I have the following program C++ program which uses no communication, and the same identical work is done on all cores, I know that this doesn't use parallel processing at all:
unsigned n = 130000000;
std::vector<double>vec1(n,1.0);
std::vector<double>vec2(n,1.0);
double precision :: t1,t2,dt;
t1 = MPI_Wtime();
for (unsigned i = 0; i < n; i++)
{
// Do something so it's not a trivial loop
vec1[i] = vec2[i]+i;
}
t2 = MPI_Wtime();
dt = t2-t1;
I'm running this program in a single node with two Intel® Xeon® Processor E5-2690 v3, so I have 24 cores all together. This is a dedicated node, no one else is using it. Since there is no communication, and each processor is doing the same amount of (identical) work, running it on multiple processors should give the same time. However, I get the following times (averaged time over all cores):
1 core: 0.237
2 cores: 0.240
4 cores: 0.241
8 cores: 0.261
16 cores: 0.454
What could cause the increase in time? Particularly for 16 cores. I have ran callgrind and I get the roughly same amount of data/instruction misses on all cores (the percentage of misses are the same).

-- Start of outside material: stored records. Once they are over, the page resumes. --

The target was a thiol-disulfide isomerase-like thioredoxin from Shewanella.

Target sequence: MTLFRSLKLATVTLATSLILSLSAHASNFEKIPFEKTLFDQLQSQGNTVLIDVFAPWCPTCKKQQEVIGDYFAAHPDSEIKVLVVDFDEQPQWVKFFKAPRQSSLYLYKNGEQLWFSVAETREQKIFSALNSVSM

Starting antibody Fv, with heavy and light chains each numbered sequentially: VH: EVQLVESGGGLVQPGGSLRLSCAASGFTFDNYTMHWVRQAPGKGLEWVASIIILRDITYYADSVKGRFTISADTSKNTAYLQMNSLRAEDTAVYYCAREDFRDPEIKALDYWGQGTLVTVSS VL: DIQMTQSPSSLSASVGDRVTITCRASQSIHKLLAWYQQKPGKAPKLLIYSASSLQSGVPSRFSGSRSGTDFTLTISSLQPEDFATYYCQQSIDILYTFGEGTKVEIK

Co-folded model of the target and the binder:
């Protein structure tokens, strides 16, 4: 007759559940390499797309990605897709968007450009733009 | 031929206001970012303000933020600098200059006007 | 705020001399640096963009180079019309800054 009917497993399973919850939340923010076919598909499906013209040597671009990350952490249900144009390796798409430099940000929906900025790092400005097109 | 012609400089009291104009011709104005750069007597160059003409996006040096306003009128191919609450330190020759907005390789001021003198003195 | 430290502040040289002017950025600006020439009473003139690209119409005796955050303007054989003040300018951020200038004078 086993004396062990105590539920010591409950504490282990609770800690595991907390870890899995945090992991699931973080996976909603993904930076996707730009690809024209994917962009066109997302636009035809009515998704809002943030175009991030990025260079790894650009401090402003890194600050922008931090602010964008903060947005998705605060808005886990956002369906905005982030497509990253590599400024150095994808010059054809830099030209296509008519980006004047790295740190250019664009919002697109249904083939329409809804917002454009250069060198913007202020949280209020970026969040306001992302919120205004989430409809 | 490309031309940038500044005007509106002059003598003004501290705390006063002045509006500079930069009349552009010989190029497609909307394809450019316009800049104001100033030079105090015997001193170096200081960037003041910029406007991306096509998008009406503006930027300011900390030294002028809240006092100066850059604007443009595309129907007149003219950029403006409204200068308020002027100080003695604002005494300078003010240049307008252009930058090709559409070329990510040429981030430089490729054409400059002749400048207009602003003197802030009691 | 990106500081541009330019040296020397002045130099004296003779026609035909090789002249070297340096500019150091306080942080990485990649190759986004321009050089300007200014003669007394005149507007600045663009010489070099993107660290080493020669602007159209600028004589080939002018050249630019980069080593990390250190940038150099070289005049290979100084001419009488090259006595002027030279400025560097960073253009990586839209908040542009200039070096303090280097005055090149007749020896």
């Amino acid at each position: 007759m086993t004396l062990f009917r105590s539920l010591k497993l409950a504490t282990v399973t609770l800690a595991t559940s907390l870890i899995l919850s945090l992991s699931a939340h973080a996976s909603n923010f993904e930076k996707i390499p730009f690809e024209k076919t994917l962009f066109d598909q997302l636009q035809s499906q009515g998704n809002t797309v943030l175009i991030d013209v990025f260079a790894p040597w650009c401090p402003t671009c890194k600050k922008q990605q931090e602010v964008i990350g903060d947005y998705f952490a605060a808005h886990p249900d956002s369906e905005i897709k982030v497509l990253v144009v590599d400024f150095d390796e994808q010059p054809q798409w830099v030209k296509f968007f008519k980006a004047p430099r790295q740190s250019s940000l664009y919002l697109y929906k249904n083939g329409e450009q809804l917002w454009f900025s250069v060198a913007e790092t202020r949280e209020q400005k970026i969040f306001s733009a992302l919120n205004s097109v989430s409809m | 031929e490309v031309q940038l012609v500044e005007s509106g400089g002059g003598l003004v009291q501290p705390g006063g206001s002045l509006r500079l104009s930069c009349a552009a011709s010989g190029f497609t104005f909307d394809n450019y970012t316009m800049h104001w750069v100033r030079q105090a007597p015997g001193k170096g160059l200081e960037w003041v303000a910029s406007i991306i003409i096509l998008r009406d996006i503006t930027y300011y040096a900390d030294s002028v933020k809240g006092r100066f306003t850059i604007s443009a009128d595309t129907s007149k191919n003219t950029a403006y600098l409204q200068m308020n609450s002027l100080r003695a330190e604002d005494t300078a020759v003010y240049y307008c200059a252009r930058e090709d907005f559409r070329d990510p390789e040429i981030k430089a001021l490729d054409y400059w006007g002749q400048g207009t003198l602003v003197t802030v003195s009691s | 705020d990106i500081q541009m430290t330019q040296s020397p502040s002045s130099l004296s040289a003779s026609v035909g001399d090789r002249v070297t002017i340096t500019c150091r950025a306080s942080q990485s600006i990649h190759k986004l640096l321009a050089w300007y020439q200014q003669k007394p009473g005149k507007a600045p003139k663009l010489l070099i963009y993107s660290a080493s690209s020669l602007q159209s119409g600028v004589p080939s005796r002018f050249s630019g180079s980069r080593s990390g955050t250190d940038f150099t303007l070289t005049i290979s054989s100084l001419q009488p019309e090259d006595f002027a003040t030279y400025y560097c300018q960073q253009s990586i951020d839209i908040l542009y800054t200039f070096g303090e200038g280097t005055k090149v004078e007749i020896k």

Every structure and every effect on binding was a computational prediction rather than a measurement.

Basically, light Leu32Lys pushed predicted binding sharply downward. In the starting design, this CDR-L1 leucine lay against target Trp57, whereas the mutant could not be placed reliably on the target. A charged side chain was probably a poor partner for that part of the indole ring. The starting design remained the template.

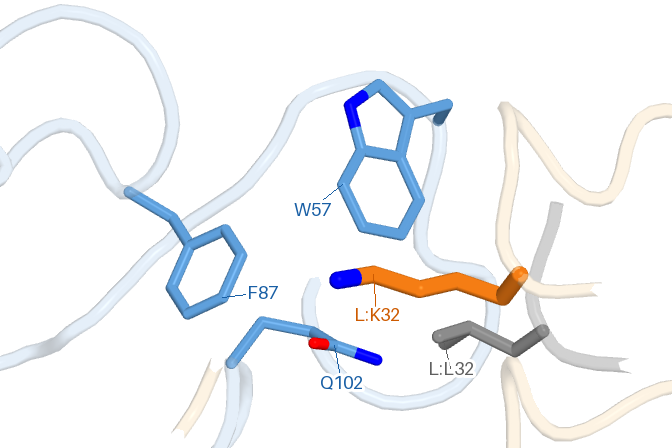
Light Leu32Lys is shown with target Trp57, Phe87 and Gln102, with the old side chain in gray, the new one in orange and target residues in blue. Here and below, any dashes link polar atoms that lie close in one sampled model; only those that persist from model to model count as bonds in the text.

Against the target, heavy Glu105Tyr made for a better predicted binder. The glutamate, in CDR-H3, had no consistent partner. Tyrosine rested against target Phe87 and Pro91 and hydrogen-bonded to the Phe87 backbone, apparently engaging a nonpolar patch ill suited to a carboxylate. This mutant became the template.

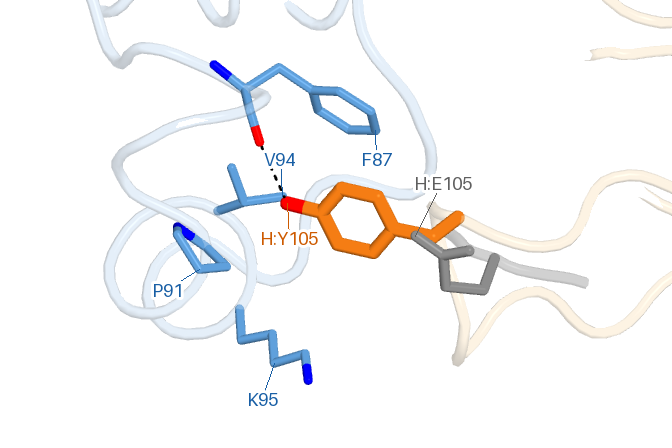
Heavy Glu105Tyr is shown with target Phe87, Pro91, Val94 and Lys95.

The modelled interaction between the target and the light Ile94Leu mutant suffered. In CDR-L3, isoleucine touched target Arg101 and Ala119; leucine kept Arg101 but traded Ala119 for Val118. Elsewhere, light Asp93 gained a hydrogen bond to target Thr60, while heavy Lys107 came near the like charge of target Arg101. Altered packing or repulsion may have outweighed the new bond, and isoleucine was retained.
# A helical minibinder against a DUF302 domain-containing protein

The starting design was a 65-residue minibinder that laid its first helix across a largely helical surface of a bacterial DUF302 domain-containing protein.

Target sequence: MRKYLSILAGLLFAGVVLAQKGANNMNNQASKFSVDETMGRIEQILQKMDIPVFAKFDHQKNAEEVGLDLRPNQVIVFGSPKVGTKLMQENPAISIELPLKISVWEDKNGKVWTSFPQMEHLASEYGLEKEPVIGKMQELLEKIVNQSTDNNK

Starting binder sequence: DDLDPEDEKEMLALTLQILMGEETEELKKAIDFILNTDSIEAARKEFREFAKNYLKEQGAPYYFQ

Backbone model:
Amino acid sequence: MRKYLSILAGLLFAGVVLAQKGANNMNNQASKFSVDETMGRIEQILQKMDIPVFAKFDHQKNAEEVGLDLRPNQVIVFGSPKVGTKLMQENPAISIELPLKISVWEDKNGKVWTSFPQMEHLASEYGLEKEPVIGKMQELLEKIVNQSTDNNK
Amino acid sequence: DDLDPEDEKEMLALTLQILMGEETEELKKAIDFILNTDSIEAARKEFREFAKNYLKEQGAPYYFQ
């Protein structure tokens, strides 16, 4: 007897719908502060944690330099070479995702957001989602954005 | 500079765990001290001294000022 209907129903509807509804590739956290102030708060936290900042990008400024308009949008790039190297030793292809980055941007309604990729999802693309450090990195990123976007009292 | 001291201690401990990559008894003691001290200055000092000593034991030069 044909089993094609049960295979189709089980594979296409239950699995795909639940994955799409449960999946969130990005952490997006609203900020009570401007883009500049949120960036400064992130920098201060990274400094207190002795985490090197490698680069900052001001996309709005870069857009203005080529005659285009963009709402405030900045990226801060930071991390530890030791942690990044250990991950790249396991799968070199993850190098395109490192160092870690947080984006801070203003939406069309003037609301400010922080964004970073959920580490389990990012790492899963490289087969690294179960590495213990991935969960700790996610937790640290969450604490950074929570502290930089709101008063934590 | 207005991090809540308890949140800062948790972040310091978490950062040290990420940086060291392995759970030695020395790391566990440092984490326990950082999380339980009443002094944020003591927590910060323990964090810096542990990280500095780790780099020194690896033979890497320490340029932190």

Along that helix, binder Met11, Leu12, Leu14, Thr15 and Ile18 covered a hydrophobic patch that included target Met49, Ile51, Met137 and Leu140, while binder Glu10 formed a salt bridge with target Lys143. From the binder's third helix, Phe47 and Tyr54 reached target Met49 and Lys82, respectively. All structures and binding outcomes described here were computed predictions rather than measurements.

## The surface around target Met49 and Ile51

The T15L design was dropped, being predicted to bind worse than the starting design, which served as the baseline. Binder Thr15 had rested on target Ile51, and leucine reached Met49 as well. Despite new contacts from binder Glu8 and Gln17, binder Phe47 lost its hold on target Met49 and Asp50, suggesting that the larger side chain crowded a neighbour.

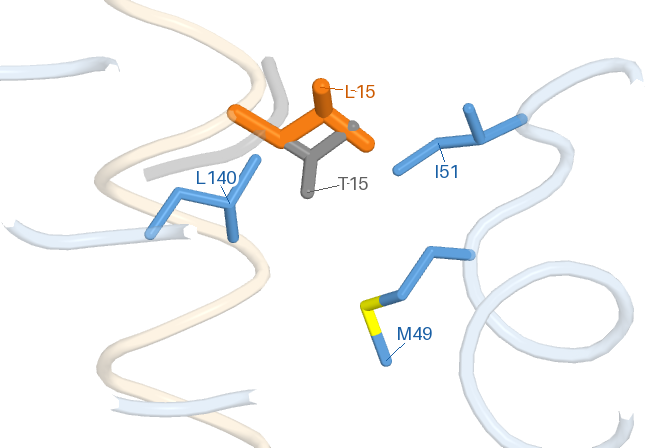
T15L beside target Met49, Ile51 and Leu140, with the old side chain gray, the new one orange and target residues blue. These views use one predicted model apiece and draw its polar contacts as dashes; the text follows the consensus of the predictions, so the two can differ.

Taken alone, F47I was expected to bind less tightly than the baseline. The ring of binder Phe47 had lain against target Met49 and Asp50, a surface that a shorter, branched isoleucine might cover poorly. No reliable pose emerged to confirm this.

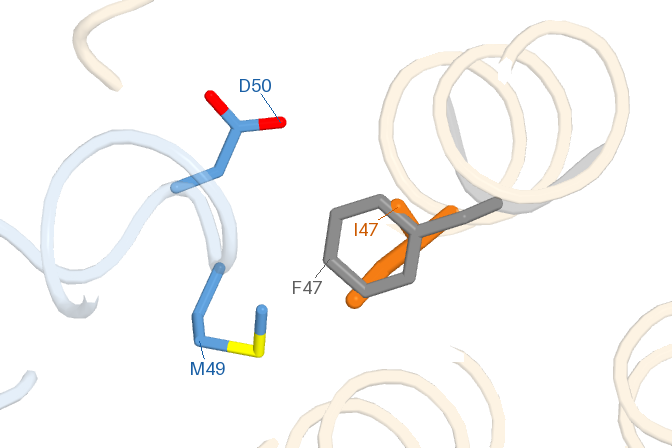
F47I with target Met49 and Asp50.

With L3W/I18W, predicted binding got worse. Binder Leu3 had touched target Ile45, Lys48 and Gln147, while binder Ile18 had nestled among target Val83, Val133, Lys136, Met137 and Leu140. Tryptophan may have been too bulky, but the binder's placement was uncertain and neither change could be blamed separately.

I have repeated the same test on a node with two Intel® Xeon® Processor E5-2628L v2, (16 cores all together), I observe the same increase in execution times. Is this something to do with the MPI implementation?
Considering you are using ~2 GiB of memory per rank, your code is memory-bound. Except for prefetchers you are not operating within the cache but in main memory. You are simply hitting the memory bandwidth at a certain number of active cores.
Another aspect can be turbo mode, if enabled. Turbo mode can increase the core frequency to higher levels if less cores are utilized. As long as the memory bandwidth is not saturated, the higher frequency from turbo core will increase the bandwidth each core gets. This paper discusses the available aggregate memory bandwidth on Haswell processors depending on number of active cores and frequency (Fig 7./8.)
Please note that this has nothing to do with MPI / OpenMPI. You might as well launch the same program X times via any other mean.
I suspect that there are common resources that should be used by your program, so when the number of them increases, there are delays, so that a resource is free'ed so that it can be used by the other process.
You see, you may have 24 cores, but that doesn't mean that all your system allows every core to do everything concurrent. As mentioned in the comments, the memory access is one thing that might cause delays (due to traffic), same thing for disk.
Also consider the interconnection network, which can also suffer from many accesses. In conclusion, notice that these hardware delays are enough to overwhelm the processing time.
General note: Remember how Efficiency of a program is defined:
E = S/p, where S is the speedup and p the number of nodes/processes/threads
Now take Scalability into account. Usually programs are weakly scalable, i.e. that you have to increase with the same rate the size of the problem and p. By increasing only the number of p, while keeping the size of your problem (n
in your case) constant, while keeping Efficiency constant, yields a strongly Scalable program.
Your program is not using parallel processing at all. Just because you have compiled it with OpenMP does not make it parallel.
To parallelize the for loop, for example, you need to use the different #pragma's OpenMP offer.
unsigned n = 130000000;
std::vector<double>vec1(n,1.0);
std::vector<double>vec2(n,1.0);
double precision :: t1,t2,dt;
t1 = MPI_Wtime();
#pragma omp parallel for
for (unsigned i = 0; i < n; i++)
{
// Do something so it's not a trivial loop
vec1[i] = vec2[i]+i;
}
t2 = MPI_Wtime();
dt = t2-t1;
However, take into account that for large values of n, the impact of cache misses may hide the perfomance gained with multiple cores.